Lubuk Linggau – Media sosial dihebohkan oleh viralnya video dan foto yang memperlihatkan Kepala Badan Kepegawaian dan Pengembangan Sumber Daya Manusia (BKPSDM) Kota Lubuk Linggau, Yulita Anggraini, diduga mengenakan seragam Aparatur Sipil Negara (ASN) saat menghadiri acara dukungan terhadap salah satu pasangan calon (paslon) dalam Pilkada 2024.
Potongan gambar tersebut memicu kritik tajam dari berbagai kalangan yang menilai tindakan tersebut sebagai pelanggaran terhadap prinsip netralitas ASN serta tidak sesuai dengan etika PNS. Dalam video yang beredar, Yulita terlihat mengenakan seragam dinas ASN saat memberikan bantuan sembari menyampaikan dukungan untuk salah satu paslon.

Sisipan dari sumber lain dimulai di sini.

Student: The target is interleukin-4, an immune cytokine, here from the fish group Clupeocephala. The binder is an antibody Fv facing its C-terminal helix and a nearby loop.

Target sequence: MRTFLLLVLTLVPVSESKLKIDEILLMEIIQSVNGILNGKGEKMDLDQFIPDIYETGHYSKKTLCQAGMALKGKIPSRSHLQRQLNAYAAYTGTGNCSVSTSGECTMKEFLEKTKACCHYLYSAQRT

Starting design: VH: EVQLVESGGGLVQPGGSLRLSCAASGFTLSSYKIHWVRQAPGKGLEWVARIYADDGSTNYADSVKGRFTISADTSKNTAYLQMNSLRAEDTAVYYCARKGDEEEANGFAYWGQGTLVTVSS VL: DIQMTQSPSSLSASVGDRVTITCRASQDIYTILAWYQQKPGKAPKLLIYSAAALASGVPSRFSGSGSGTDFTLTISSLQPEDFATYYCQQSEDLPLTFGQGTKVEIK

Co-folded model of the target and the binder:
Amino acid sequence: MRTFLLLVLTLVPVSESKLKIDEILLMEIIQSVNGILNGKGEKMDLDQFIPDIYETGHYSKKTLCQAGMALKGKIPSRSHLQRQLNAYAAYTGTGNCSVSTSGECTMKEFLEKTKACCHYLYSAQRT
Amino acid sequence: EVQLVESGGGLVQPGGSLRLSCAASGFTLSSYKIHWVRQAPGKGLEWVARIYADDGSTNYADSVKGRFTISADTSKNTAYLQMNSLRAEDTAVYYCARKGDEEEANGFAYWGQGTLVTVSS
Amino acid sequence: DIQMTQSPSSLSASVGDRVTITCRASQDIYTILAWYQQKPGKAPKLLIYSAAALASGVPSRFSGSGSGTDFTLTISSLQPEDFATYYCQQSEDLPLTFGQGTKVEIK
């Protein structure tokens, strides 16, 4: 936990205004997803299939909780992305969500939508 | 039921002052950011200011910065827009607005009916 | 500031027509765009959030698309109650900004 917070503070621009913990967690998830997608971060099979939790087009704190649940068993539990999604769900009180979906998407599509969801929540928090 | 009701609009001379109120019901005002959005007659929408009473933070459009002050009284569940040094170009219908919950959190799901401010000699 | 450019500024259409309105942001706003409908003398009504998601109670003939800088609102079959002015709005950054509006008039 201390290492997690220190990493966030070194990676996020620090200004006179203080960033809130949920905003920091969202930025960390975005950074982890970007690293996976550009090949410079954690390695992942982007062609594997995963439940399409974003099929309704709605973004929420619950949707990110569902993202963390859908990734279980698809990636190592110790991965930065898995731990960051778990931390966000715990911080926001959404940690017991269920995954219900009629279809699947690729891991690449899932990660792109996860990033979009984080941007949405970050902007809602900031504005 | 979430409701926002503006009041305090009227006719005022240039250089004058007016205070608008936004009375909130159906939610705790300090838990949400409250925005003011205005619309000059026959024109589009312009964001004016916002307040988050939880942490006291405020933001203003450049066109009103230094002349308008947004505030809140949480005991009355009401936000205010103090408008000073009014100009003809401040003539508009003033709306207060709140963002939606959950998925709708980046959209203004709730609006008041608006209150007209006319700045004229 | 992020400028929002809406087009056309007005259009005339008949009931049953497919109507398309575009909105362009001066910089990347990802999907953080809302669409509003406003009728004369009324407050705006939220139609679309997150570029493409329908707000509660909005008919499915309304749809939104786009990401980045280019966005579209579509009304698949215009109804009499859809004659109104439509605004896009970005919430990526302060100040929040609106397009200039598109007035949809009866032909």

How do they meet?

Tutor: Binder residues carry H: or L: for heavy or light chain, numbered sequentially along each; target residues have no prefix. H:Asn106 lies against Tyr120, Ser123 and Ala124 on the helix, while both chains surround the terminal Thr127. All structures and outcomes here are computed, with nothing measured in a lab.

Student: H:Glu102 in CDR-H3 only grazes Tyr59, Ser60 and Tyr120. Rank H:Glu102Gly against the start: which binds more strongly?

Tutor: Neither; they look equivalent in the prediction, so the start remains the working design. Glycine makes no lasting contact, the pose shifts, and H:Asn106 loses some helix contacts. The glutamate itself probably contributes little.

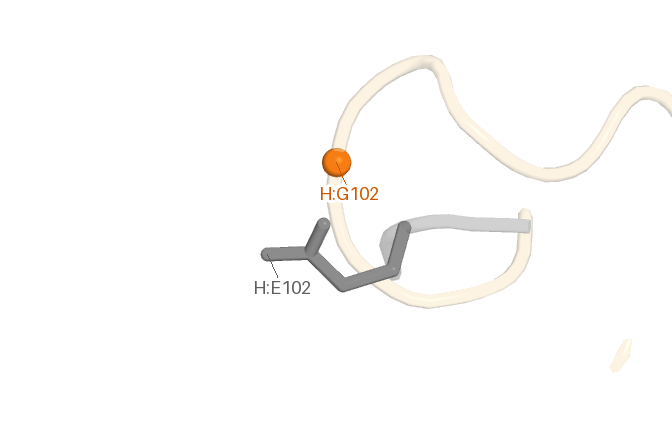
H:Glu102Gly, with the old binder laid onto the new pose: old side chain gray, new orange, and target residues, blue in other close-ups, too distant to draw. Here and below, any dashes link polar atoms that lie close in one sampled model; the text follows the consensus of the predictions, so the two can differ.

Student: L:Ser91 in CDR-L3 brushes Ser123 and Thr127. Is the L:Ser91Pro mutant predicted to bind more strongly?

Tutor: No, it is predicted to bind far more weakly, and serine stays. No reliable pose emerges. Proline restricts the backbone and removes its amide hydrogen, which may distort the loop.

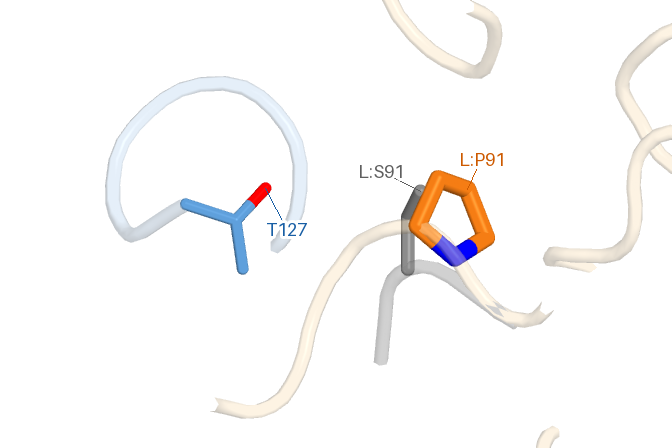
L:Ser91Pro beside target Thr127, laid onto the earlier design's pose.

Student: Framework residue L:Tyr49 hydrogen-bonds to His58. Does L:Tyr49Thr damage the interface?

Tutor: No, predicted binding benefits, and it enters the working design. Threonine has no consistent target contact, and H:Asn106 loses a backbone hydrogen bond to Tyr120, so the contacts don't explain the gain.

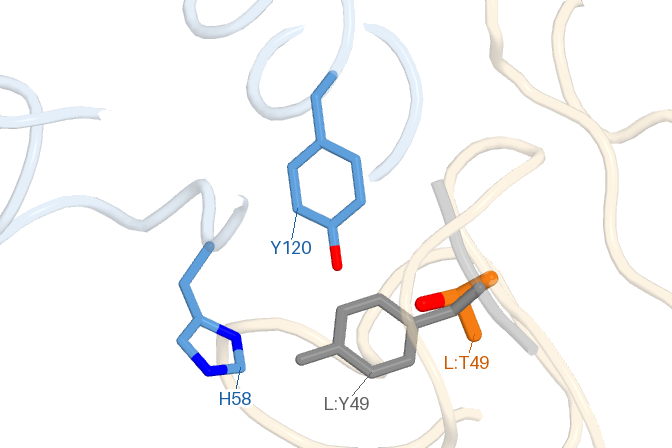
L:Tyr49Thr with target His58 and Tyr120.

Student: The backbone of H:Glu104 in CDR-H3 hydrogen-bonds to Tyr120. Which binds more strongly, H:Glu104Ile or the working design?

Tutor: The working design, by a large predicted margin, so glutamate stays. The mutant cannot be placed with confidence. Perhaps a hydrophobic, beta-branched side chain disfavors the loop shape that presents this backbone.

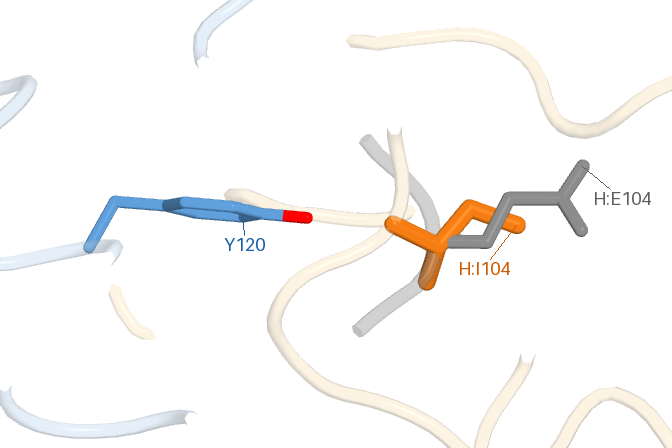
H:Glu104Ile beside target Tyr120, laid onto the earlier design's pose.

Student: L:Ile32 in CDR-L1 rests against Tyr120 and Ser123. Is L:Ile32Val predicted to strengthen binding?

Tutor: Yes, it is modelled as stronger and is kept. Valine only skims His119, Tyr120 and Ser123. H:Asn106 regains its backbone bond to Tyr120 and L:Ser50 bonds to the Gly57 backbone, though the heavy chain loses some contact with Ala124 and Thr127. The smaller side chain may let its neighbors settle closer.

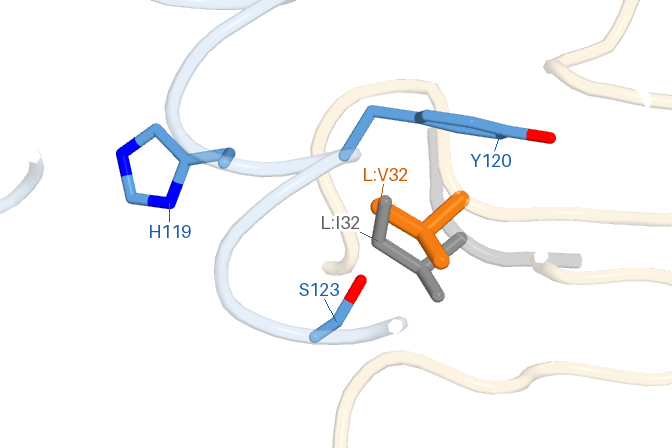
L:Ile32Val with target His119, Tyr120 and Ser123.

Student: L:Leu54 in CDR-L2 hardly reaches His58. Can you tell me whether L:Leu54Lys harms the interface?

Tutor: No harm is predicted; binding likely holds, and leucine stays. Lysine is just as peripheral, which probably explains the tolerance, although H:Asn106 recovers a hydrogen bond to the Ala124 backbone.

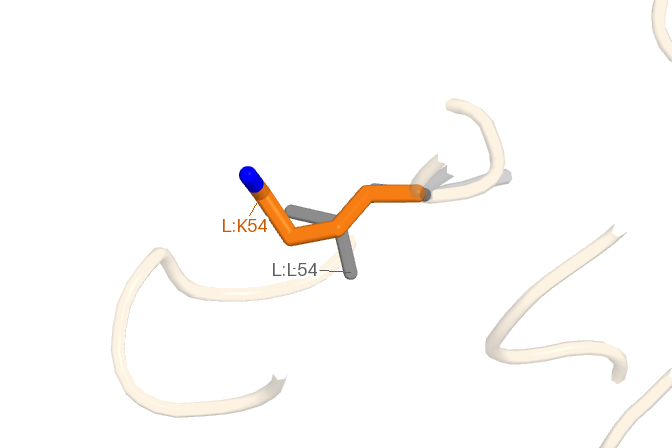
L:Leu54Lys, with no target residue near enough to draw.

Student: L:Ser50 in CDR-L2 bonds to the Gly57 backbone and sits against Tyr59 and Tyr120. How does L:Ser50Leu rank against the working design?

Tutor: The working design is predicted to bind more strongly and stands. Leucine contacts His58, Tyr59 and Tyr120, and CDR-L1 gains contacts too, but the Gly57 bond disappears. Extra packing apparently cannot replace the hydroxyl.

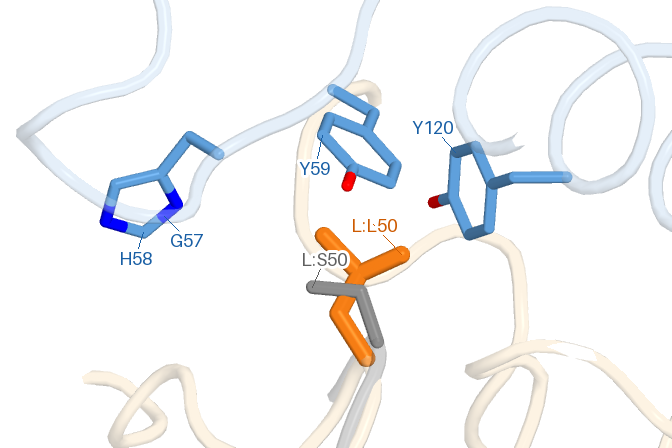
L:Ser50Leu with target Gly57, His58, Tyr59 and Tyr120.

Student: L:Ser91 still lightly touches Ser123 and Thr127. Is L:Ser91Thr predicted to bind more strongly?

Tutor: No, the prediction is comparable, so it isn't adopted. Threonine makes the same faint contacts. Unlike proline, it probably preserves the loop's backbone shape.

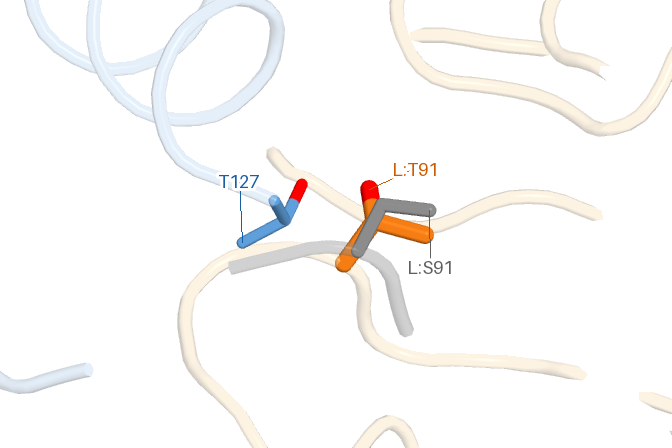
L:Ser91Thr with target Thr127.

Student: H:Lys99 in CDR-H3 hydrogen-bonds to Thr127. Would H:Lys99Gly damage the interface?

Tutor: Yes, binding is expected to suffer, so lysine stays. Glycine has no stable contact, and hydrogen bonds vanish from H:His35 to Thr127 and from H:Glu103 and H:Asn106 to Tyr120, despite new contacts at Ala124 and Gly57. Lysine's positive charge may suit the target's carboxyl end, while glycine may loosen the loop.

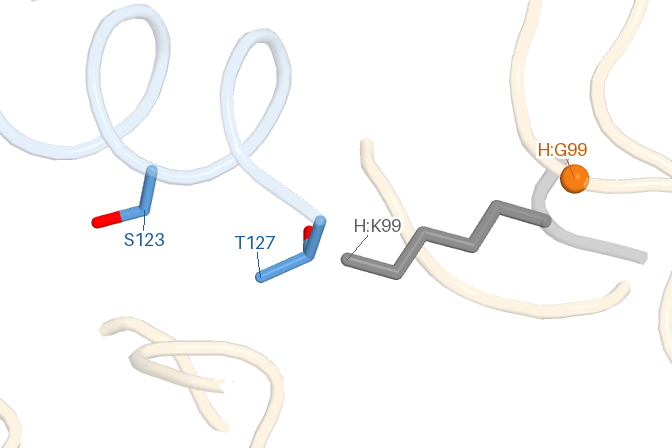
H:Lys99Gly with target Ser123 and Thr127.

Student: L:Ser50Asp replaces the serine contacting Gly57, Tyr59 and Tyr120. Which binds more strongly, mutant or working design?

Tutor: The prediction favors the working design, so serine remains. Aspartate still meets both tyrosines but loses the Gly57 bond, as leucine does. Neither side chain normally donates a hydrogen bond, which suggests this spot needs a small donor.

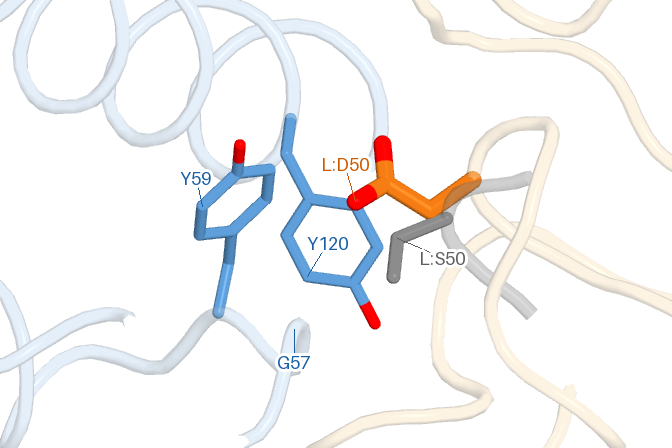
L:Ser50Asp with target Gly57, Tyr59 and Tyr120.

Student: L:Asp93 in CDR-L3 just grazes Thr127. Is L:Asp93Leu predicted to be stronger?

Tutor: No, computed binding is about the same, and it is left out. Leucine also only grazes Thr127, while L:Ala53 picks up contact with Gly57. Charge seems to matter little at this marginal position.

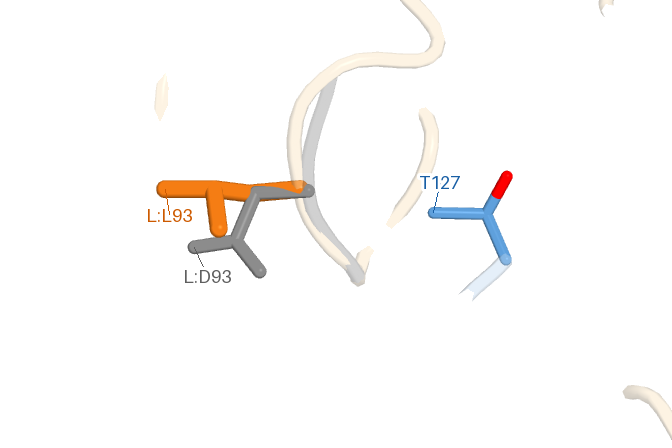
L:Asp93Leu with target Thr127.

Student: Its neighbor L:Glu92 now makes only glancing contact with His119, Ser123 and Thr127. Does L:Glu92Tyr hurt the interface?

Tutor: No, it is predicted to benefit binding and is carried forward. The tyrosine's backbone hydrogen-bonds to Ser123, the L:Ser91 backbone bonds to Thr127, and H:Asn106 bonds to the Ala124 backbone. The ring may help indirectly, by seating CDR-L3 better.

Publik dan netizen pun bereaksi keras terhadap tindakan ini. Banyak yang menyayangkan sikap Yulita yang dianggap menodai netralitas ASN. “Seharusnya sebagai pejabat publik, beliau menjadi contoh dan menjaga netralitas sesuai aturan yang berlaku,” tulis salah satu pengguna media sosial.
Praktisi Hukum Menyoroti Pelanggaran
Praktisi hukum, Febri Habibi Asril, S.H., turut angkat bicara mengenai dugaan pelanggaran ini. Menurutnya, tindakan Yulita bertentangan dengan Undang-Undang Nomor 5 Tahun 2014 tentang Aparatur Sipil Negara dan Peraturan Pemerintah Nomor 53 Tahun 2010 tentang Disiplin PNS. “Tindakan ini jelas melanggar kode etik ASN dan mencederai prinsip netralitas yang wajib dijunjung tinggi,” tegas Febri.

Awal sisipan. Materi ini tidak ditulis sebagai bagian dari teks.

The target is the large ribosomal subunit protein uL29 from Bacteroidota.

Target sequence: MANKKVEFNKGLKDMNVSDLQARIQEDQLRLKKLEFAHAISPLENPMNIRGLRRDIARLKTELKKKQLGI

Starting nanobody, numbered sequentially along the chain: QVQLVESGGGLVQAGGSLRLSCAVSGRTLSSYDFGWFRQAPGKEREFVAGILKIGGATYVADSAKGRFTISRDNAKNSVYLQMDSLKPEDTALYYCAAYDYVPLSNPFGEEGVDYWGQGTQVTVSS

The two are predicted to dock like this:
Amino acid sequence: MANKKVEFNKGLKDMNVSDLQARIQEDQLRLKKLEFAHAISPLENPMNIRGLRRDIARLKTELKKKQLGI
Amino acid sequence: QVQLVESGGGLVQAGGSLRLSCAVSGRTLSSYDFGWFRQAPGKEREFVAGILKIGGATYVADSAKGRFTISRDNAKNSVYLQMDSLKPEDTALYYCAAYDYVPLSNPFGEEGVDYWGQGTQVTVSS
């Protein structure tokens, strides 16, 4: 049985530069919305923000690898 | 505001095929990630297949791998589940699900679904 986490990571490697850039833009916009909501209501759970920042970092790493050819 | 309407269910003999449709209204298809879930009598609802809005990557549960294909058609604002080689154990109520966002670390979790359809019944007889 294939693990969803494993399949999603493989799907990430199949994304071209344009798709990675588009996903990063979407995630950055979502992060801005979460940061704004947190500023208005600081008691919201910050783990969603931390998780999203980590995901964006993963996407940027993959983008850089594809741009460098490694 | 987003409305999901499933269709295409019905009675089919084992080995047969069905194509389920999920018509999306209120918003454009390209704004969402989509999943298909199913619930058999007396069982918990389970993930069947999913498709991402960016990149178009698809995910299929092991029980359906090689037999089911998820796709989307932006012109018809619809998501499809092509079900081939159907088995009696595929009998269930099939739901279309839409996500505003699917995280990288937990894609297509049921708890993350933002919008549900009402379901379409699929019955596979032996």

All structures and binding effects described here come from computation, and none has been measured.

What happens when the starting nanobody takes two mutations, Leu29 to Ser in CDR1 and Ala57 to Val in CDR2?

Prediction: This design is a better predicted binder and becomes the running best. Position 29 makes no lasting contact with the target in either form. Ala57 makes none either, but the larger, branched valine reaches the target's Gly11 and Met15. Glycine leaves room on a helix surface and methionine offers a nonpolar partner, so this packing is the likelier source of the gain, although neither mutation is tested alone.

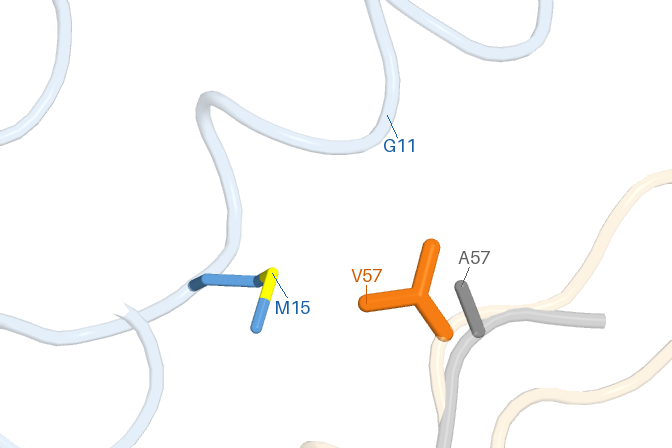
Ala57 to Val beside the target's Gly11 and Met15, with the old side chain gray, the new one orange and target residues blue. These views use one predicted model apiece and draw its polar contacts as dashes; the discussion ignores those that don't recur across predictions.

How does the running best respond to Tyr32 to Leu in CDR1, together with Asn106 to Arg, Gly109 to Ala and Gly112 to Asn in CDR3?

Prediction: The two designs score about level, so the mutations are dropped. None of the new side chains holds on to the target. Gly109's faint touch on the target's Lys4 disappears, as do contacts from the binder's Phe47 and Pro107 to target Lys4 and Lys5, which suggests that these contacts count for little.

Ia menambahkan bahwa netralitas ASN sangat penting untuk menjaga kepercayaan masyarakat. Keterlibatan ASN dalam kegiatan politik praktis dapat mengganggu profesionalisme dan mempengaruhi pengambilan keputusan serta kebijakan publik.
Desakan Sanksi dan Penyelidikan
Banyak pihak mendesak Pj Wali Kota Lubuk Linggau, Koimudin, untuk segera menonaktifkan sementara jabatan Yulita Anggraini agar proses penyelidikan lebih lanjut terkait dugaan pelanggaran ini dapat berjalan transparan. Hingga berita ini ditayangkan, belum ada tanggapan resmi dari Yulita Anggraini mengenai insiden tersebut.